- _Directions_
Establish how many lines in the records below include the word "best"; respond with that number only.

Data entries:
Content starts

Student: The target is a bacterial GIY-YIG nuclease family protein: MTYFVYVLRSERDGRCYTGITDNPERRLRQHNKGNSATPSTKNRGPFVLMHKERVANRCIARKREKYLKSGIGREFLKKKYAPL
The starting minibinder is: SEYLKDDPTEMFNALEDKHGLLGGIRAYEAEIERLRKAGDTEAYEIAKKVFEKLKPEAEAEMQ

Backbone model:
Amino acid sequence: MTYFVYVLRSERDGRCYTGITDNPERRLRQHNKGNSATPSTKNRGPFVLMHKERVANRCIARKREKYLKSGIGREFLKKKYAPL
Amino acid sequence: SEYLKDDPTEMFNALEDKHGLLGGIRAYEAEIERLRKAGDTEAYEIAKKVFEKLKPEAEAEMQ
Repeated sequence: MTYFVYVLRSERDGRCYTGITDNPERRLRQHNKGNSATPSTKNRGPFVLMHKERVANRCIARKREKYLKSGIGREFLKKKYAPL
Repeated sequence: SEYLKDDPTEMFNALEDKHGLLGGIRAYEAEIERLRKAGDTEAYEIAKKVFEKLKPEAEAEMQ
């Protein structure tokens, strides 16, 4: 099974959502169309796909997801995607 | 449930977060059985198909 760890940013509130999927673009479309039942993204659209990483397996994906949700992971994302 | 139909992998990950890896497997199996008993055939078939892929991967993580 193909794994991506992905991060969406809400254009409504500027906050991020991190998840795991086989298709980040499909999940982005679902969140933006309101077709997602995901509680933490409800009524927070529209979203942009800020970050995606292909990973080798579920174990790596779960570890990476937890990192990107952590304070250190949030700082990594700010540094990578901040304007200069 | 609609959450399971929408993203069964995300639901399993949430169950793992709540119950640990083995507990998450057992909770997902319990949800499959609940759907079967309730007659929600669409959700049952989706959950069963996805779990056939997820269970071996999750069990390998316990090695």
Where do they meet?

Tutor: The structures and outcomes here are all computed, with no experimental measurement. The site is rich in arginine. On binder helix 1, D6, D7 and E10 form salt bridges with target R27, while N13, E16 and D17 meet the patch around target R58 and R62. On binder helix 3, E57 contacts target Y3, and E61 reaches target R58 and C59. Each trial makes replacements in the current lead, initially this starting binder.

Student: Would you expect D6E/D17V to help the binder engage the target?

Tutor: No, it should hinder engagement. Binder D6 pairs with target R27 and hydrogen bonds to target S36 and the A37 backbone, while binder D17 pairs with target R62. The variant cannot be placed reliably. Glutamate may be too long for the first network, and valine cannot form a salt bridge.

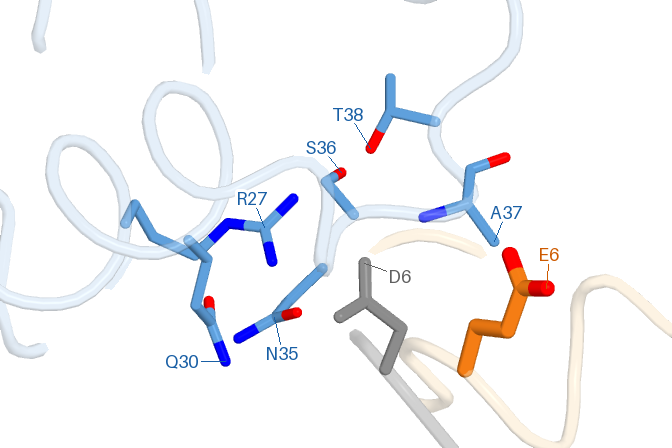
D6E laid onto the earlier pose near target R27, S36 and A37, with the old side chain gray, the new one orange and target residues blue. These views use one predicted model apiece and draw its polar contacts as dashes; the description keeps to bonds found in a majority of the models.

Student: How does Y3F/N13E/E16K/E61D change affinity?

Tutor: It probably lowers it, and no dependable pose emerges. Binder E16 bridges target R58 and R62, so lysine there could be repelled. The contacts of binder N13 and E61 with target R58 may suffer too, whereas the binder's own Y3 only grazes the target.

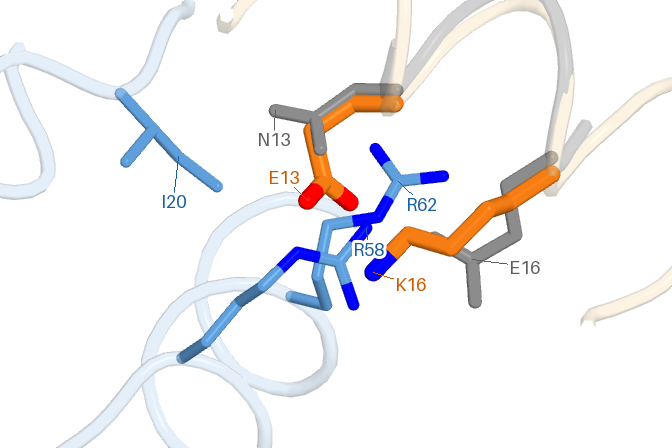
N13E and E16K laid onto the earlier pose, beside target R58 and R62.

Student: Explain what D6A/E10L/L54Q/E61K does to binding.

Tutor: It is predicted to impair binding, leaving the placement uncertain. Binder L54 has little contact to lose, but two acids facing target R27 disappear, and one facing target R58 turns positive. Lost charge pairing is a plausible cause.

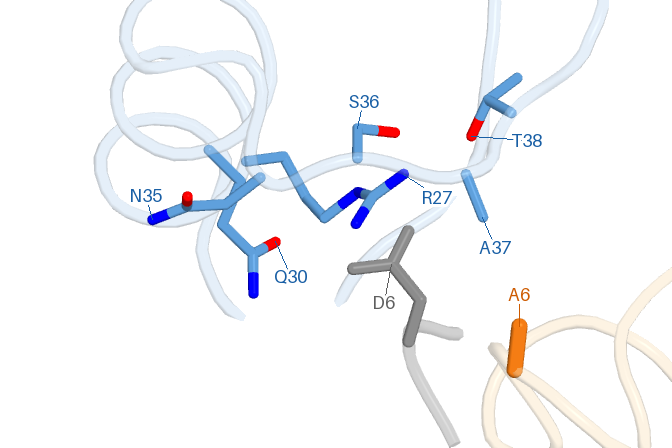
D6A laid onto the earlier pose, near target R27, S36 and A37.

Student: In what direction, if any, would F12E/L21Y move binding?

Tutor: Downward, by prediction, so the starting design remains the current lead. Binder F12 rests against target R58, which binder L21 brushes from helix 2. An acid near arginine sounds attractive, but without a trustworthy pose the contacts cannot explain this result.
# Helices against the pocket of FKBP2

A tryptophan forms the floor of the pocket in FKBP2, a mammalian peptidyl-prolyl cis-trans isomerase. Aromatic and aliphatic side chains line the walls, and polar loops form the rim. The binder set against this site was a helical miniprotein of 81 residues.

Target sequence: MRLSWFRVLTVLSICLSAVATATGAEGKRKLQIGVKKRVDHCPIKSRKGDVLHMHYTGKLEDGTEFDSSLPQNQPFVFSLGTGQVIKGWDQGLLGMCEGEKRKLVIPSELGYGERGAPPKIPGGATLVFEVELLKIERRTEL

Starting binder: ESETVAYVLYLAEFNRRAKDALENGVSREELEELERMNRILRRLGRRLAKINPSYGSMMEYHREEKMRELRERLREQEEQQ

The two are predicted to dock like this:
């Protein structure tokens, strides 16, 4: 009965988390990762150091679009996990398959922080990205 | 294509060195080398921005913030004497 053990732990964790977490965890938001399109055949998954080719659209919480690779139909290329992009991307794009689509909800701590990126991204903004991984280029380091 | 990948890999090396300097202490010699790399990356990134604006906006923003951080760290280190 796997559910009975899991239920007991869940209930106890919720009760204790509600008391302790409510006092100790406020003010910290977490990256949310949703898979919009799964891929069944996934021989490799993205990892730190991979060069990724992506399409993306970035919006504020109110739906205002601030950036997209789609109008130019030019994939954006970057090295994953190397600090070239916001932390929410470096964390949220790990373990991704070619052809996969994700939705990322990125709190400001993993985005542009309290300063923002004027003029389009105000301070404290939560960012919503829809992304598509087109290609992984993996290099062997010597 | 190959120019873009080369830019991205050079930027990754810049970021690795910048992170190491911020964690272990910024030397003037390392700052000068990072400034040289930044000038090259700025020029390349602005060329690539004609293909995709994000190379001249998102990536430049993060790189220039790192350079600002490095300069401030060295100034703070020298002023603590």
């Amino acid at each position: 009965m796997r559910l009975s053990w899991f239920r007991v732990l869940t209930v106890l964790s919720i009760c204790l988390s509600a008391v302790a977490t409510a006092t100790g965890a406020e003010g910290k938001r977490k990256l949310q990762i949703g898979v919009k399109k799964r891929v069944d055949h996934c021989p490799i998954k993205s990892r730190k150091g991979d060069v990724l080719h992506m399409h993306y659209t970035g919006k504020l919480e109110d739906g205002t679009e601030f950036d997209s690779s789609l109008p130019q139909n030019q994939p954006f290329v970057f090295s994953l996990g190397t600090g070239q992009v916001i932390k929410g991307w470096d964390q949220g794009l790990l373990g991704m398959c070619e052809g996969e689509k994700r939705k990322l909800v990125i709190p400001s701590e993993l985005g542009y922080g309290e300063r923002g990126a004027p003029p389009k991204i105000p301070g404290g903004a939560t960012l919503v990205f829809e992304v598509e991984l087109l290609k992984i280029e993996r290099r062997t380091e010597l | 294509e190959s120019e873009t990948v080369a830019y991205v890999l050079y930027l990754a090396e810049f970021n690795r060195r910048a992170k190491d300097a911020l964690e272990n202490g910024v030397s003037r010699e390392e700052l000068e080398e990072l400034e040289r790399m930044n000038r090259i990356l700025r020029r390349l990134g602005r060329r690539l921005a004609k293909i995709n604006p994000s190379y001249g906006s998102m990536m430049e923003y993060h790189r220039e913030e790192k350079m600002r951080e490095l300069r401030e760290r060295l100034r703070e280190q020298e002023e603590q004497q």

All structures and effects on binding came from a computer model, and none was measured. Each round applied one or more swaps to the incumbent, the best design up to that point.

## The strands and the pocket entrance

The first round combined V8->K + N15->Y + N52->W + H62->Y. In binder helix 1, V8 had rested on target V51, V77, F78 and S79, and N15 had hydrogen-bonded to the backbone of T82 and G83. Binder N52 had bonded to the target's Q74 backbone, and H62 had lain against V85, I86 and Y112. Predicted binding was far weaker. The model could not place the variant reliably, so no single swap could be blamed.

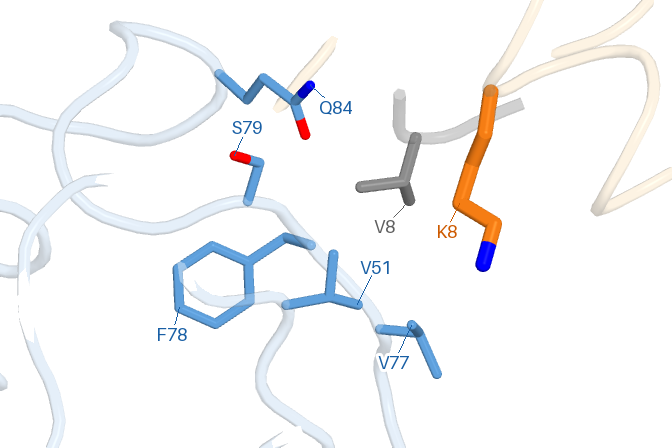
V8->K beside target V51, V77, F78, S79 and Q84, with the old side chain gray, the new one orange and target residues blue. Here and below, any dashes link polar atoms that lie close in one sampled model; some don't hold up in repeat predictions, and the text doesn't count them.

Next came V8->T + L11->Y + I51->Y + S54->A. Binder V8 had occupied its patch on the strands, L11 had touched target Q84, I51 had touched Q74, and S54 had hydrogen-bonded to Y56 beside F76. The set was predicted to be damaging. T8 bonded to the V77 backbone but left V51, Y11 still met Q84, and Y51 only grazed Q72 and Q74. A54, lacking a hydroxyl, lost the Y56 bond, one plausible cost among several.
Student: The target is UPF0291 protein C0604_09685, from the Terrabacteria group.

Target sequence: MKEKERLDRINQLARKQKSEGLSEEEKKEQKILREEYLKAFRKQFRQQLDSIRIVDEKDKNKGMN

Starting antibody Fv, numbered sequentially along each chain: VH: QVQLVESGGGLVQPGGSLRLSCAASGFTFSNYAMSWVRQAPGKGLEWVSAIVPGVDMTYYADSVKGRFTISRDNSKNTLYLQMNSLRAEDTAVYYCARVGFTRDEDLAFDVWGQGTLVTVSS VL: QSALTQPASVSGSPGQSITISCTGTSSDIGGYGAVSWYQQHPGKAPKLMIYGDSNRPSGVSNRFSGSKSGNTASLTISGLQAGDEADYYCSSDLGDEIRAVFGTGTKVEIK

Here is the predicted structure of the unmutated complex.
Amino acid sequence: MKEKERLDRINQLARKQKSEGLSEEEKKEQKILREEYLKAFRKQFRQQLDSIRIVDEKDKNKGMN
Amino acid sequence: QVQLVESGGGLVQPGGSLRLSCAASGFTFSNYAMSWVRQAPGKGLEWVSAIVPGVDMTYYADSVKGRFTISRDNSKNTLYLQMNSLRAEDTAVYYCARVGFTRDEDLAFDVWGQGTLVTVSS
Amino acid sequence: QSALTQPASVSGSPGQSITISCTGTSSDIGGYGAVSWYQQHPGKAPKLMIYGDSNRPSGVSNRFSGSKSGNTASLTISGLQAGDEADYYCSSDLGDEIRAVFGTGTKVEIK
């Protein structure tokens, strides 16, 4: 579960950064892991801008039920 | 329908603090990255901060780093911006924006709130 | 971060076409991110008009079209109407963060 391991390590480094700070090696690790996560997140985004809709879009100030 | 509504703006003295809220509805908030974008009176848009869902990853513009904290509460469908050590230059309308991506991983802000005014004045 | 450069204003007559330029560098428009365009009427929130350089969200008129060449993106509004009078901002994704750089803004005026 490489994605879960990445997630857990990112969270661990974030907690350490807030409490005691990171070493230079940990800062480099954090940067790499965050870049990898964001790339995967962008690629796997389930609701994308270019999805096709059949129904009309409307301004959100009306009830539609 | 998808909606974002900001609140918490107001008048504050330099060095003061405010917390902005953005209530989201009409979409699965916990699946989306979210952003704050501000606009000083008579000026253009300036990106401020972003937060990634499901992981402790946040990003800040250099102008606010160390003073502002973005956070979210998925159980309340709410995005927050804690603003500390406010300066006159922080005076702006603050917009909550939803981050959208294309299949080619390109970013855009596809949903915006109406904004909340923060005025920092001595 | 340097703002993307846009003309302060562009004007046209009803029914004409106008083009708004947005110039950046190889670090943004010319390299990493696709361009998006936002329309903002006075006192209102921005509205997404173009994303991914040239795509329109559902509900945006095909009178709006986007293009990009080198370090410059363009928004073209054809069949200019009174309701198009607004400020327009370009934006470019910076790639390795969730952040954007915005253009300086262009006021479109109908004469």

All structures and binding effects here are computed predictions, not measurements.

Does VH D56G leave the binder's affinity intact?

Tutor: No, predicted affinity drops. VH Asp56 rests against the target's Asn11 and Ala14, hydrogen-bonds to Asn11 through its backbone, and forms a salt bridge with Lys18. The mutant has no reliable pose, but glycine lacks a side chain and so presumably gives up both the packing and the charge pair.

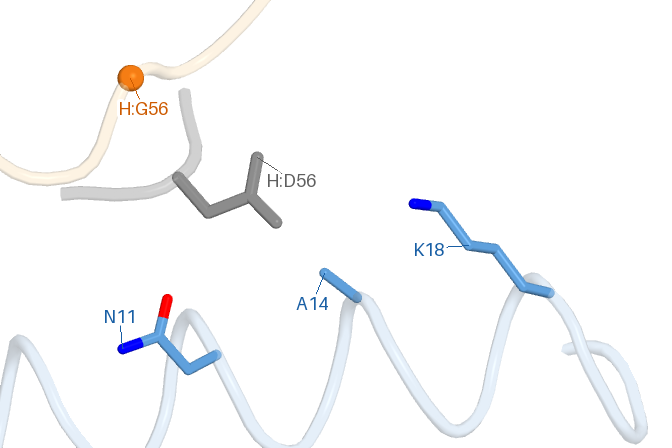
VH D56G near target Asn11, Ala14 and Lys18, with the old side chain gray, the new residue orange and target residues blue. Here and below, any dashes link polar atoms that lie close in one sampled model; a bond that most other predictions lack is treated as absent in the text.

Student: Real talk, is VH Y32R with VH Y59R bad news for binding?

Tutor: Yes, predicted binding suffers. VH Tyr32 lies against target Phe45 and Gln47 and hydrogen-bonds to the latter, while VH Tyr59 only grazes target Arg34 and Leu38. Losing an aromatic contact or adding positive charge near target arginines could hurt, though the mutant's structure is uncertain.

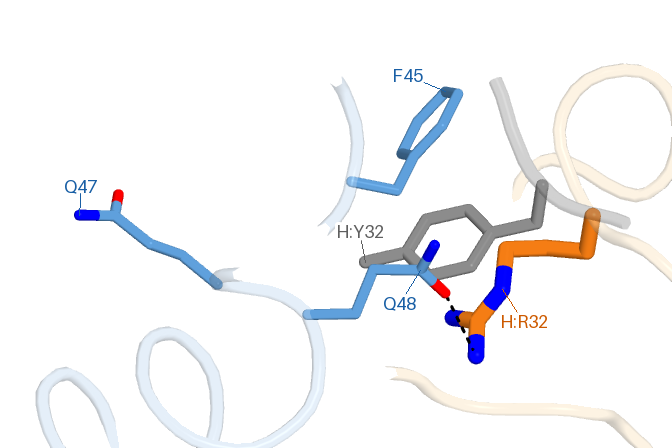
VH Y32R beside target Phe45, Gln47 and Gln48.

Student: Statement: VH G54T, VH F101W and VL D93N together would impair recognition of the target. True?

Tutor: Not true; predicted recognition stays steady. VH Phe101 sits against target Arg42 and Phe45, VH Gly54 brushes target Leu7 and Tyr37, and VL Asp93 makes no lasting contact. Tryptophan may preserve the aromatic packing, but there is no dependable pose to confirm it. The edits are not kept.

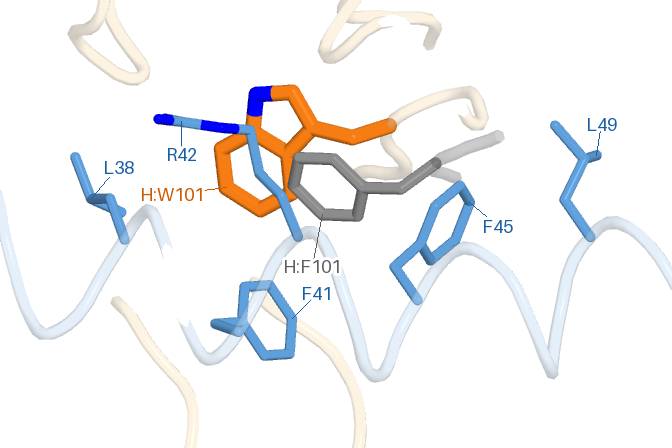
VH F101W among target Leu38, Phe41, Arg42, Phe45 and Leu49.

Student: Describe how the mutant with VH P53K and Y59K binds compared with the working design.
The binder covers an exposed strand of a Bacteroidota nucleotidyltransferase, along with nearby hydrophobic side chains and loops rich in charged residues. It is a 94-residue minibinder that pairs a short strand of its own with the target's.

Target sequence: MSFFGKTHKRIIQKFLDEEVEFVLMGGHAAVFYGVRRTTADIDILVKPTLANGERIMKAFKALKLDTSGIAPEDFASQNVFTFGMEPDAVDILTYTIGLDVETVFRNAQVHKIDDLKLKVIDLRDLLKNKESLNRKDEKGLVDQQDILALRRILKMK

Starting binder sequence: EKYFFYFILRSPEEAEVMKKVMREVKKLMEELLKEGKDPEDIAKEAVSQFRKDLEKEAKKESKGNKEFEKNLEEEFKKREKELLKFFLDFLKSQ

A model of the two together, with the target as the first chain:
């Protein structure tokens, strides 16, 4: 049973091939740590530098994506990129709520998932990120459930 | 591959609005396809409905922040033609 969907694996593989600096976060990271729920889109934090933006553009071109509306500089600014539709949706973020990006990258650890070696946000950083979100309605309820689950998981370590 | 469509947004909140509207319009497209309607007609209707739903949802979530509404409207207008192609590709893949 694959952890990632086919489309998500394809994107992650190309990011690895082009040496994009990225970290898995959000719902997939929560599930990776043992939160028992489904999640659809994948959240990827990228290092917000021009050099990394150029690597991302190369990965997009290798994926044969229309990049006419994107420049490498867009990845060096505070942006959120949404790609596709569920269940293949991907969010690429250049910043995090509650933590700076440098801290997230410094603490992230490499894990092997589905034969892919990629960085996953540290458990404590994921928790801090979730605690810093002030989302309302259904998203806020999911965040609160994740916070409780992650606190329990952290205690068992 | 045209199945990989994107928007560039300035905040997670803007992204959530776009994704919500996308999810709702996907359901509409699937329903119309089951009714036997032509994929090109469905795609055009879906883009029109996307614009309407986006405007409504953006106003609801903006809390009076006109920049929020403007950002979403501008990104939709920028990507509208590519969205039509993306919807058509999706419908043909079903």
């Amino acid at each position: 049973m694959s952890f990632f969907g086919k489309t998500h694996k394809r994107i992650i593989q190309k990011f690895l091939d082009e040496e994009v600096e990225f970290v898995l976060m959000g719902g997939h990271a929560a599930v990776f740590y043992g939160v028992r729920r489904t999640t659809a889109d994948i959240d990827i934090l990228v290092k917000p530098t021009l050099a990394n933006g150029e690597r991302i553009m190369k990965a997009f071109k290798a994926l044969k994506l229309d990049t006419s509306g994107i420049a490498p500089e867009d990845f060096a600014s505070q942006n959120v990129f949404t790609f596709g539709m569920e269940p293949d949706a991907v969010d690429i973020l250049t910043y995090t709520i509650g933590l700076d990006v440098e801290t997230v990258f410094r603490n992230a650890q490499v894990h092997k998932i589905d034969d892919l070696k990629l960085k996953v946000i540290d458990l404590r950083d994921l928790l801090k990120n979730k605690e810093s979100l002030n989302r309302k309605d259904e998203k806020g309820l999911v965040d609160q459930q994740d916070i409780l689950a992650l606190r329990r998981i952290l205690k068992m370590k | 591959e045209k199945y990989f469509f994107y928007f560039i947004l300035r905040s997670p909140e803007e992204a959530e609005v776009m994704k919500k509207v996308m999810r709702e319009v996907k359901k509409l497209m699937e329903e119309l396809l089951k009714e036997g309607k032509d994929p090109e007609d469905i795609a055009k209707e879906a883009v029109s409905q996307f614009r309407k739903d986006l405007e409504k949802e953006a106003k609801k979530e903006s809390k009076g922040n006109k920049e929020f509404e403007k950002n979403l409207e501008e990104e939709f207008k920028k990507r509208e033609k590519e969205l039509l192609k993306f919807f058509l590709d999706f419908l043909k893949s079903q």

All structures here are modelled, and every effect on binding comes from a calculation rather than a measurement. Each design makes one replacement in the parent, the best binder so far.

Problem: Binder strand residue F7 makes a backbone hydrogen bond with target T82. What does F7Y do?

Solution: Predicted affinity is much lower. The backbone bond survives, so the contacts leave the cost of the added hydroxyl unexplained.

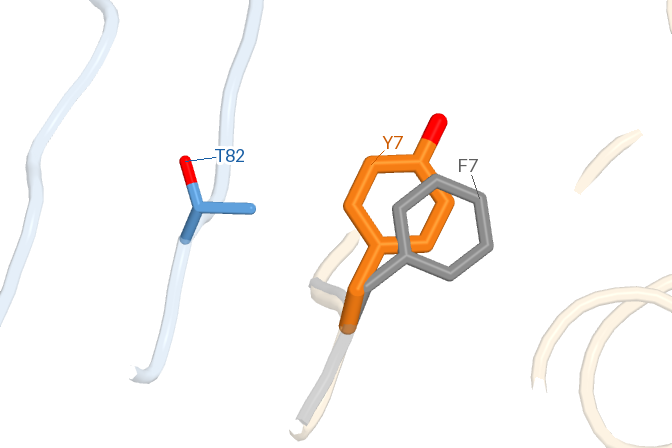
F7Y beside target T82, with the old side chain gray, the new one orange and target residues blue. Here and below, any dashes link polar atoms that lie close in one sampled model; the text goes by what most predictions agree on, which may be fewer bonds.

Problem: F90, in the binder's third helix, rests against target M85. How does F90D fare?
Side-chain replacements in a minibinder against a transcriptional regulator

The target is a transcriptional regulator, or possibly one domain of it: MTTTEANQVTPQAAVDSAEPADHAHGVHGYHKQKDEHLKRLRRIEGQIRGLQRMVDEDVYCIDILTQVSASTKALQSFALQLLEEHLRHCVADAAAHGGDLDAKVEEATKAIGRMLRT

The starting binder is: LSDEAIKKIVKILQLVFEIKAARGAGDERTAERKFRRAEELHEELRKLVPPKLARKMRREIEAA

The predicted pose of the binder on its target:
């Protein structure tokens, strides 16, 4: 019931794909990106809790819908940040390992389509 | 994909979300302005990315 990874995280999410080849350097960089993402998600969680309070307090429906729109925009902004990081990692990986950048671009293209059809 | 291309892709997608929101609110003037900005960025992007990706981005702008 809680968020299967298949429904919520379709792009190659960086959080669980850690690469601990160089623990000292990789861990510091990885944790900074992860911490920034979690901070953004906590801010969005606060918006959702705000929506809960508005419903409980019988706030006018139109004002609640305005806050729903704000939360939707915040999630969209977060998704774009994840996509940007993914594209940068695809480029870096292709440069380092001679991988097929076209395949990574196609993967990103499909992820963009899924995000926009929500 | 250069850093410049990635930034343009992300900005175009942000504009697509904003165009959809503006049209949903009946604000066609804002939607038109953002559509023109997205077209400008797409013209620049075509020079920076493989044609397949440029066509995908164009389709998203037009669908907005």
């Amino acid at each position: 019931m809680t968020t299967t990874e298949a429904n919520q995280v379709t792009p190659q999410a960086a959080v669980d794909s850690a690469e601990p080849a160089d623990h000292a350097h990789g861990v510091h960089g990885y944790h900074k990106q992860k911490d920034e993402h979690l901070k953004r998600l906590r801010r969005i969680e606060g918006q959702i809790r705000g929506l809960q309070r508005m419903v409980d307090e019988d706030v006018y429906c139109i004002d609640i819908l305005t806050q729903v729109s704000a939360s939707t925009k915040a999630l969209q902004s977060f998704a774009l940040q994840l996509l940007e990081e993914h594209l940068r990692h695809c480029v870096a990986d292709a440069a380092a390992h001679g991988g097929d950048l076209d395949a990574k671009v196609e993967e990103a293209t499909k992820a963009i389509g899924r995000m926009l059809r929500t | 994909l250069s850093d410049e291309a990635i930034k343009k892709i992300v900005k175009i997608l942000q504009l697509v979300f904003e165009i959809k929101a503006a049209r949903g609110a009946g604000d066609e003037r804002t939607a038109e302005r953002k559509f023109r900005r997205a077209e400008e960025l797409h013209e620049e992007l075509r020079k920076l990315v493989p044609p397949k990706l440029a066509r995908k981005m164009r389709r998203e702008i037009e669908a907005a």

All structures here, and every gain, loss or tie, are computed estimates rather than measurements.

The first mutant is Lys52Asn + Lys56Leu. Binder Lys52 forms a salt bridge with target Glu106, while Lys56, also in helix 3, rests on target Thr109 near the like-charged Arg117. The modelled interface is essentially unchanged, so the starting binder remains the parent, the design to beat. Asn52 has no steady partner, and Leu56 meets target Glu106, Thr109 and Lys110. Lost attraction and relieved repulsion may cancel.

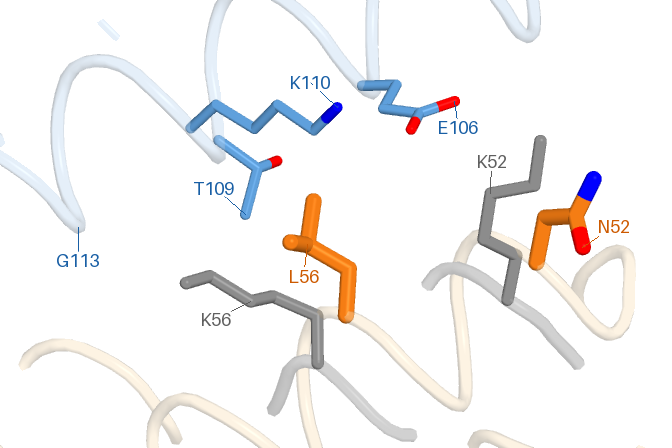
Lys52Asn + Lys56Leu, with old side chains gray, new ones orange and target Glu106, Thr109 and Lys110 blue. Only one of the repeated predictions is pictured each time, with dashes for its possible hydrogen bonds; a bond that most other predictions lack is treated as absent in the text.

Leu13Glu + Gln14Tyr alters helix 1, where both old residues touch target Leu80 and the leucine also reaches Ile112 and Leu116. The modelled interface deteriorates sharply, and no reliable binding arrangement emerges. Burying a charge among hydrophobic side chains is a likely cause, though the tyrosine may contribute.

Content ends

- _Response below_
2